What is being asked: Reproduce without any pictures the lines from the one that contains "Binder E22->F beside target T37, Q38 and A39." through the end of the records, exactly as written.

Stored entries
-- -- --

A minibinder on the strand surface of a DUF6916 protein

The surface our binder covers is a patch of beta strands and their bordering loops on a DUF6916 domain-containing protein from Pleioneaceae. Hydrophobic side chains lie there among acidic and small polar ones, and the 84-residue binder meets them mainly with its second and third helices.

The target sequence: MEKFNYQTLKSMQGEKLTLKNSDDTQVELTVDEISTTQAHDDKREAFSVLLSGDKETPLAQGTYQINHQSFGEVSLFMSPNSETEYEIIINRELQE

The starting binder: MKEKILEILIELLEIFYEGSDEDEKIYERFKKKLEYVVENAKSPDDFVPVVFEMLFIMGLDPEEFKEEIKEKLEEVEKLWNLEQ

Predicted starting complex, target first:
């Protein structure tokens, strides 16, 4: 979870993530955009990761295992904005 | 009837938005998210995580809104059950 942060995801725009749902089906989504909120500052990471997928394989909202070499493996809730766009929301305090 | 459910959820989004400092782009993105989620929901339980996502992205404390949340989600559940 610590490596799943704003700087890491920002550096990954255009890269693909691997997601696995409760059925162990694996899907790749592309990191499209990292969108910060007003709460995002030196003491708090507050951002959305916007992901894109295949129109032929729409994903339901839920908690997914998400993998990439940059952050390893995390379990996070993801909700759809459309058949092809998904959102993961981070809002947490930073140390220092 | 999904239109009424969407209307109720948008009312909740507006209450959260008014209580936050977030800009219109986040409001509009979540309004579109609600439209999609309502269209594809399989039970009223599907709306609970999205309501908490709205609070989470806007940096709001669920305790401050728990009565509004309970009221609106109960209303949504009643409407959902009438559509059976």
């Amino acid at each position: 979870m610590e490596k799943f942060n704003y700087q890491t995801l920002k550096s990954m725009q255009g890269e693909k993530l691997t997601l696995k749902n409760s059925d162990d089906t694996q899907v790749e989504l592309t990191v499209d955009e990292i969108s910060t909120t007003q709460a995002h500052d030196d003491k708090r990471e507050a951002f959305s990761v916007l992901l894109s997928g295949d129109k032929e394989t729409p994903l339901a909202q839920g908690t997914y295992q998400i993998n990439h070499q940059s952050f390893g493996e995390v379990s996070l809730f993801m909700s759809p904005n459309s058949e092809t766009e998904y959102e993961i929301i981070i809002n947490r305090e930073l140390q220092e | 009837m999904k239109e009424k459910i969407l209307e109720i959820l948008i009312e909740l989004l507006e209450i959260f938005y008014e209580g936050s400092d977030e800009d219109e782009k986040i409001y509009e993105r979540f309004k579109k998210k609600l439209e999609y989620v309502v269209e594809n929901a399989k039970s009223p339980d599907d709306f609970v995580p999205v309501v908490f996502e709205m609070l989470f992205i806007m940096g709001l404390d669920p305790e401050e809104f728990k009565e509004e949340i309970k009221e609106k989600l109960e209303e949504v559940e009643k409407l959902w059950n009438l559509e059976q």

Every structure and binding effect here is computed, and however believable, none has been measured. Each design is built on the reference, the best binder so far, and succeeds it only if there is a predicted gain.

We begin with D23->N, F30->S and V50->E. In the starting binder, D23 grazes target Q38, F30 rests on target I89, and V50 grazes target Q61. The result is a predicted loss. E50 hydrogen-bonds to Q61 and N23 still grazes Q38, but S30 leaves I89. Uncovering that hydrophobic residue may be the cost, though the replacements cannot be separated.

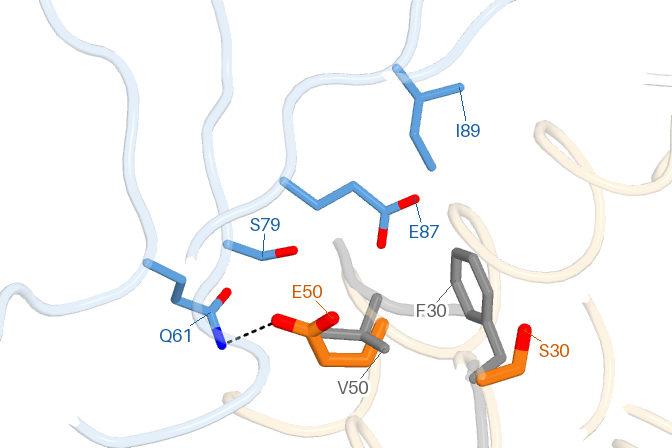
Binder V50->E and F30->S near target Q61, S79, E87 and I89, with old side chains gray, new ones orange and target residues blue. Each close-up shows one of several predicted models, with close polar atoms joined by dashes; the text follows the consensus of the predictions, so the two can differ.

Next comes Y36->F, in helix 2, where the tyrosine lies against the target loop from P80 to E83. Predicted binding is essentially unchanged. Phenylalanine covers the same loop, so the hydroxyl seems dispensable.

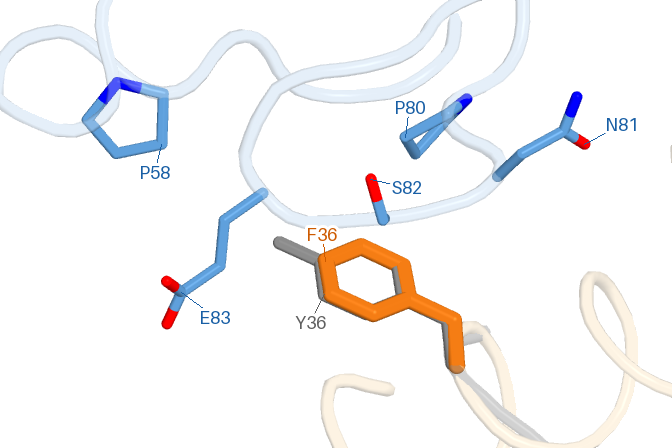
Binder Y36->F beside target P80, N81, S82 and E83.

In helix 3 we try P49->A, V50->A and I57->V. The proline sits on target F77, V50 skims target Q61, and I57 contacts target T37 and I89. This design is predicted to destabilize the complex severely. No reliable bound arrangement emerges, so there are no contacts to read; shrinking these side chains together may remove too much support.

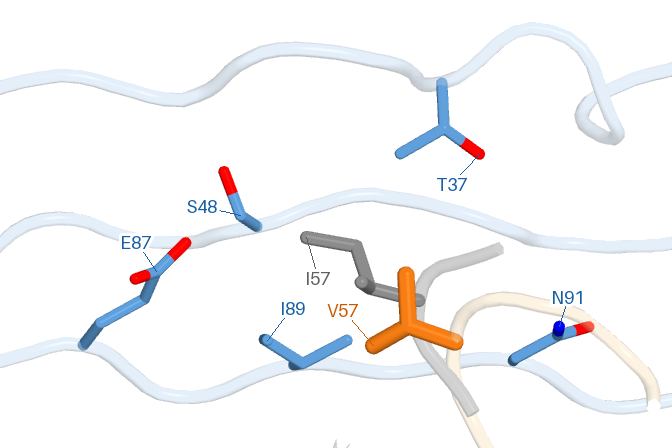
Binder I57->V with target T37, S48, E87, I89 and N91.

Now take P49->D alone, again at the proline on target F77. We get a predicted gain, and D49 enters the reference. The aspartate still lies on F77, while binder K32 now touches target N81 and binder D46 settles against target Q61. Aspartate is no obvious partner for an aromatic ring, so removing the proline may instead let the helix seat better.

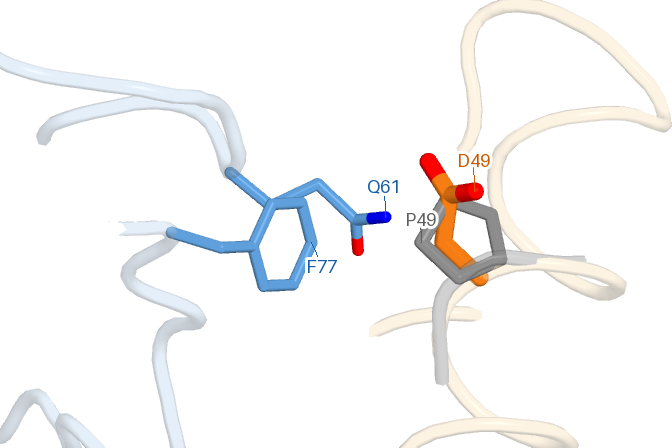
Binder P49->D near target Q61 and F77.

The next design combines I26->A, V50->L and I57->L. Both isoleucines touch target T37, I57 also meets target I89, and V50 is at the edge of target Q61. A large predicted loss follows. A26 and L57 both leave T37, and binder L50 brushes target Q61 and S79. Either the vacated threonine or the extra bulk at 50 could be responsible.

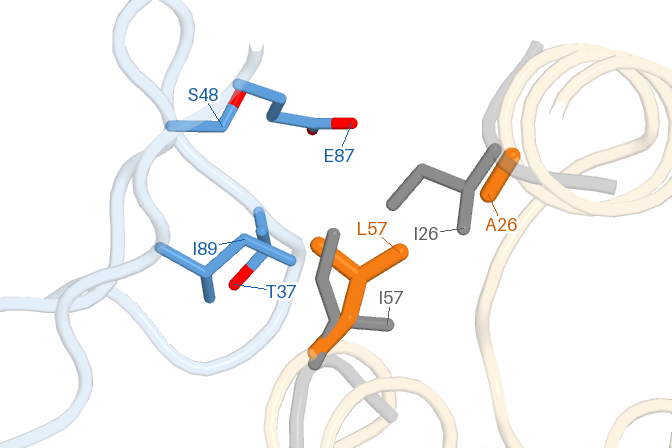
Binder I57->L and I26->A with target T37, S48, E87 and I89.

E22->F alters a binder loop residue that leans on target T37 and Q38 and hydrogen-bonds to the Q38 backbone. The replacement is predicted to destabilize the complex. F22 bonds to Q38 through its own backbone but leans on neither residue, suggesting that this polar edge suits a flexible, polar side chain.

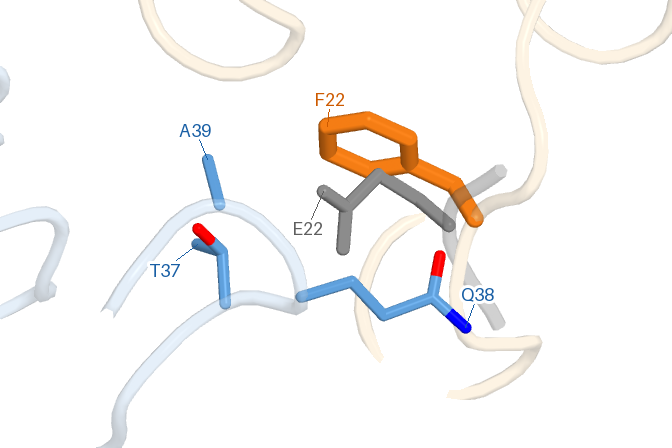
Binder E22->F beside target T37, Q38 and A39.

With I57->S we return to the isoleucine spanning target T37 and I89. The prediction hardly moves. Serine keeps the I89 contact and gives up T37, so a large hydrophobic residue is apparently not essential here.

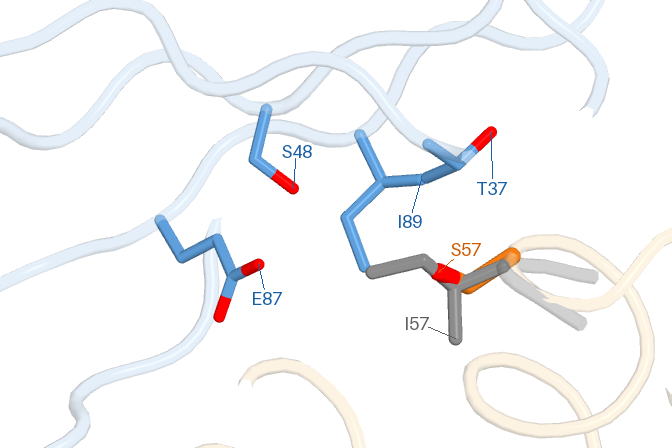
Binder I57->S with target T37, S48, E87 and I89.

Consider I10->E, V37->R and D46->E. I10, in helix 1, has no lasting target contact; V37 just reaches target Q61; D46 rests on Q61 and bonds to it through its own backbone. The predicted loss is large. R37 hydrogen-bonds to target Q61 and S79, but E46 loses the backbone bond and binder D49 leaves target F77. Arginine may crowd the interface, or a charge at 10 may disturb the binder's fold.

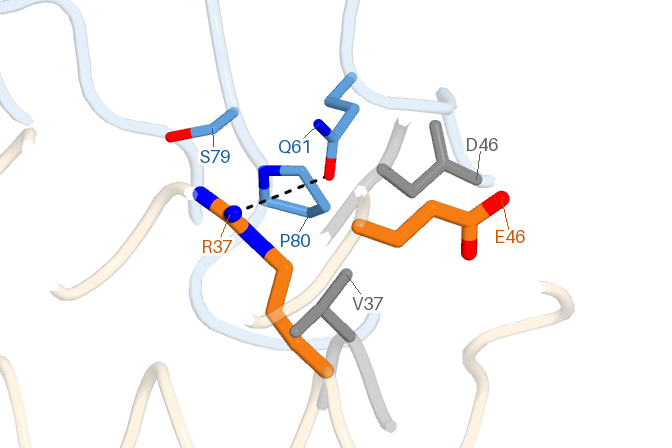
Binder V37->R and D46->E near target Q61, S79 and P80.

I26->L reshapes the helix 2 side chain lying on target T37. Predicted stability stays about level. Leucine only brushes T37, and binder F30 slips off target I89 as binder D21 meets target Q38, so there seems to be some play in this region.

-- -- --

Response to the exercise:
Binder E22->F beside target T37, Q38 and A39.

With I57->S we return to the isoleucine spanning target T37 and I89. The prediction hardly moves. Serine keeps the I89 contact and gives up T37, so a large hydrophobic residue is apparently not essential here.

Binder I57->S with target T37, S48, E87 and I89.

Consider I10->E, V37->R and D46->E. I10, in helix 1, has no lasting target contact; V37 just reaches target Q61; D46 rests on Q61 and bonds to it through its own backbone. The predicted loss is large. R37 hydrogen-bonds to target Q61 and S79, but E46 loses the backbone bond and binder D49 leaves target F77. Arginine may crowd the interface, or a charge at 10 may disturb the binder's fold.

Binder V37->R and D46->E near target Q61, S79 and P80.

I26->L reshapes the helix 2 side chain lying on target T37. Predicted stability stays about level. Leucine only brushes T37, and binder F30 slips off target I89 as binder D21 meets target Q38, so there seems to be some play in this region.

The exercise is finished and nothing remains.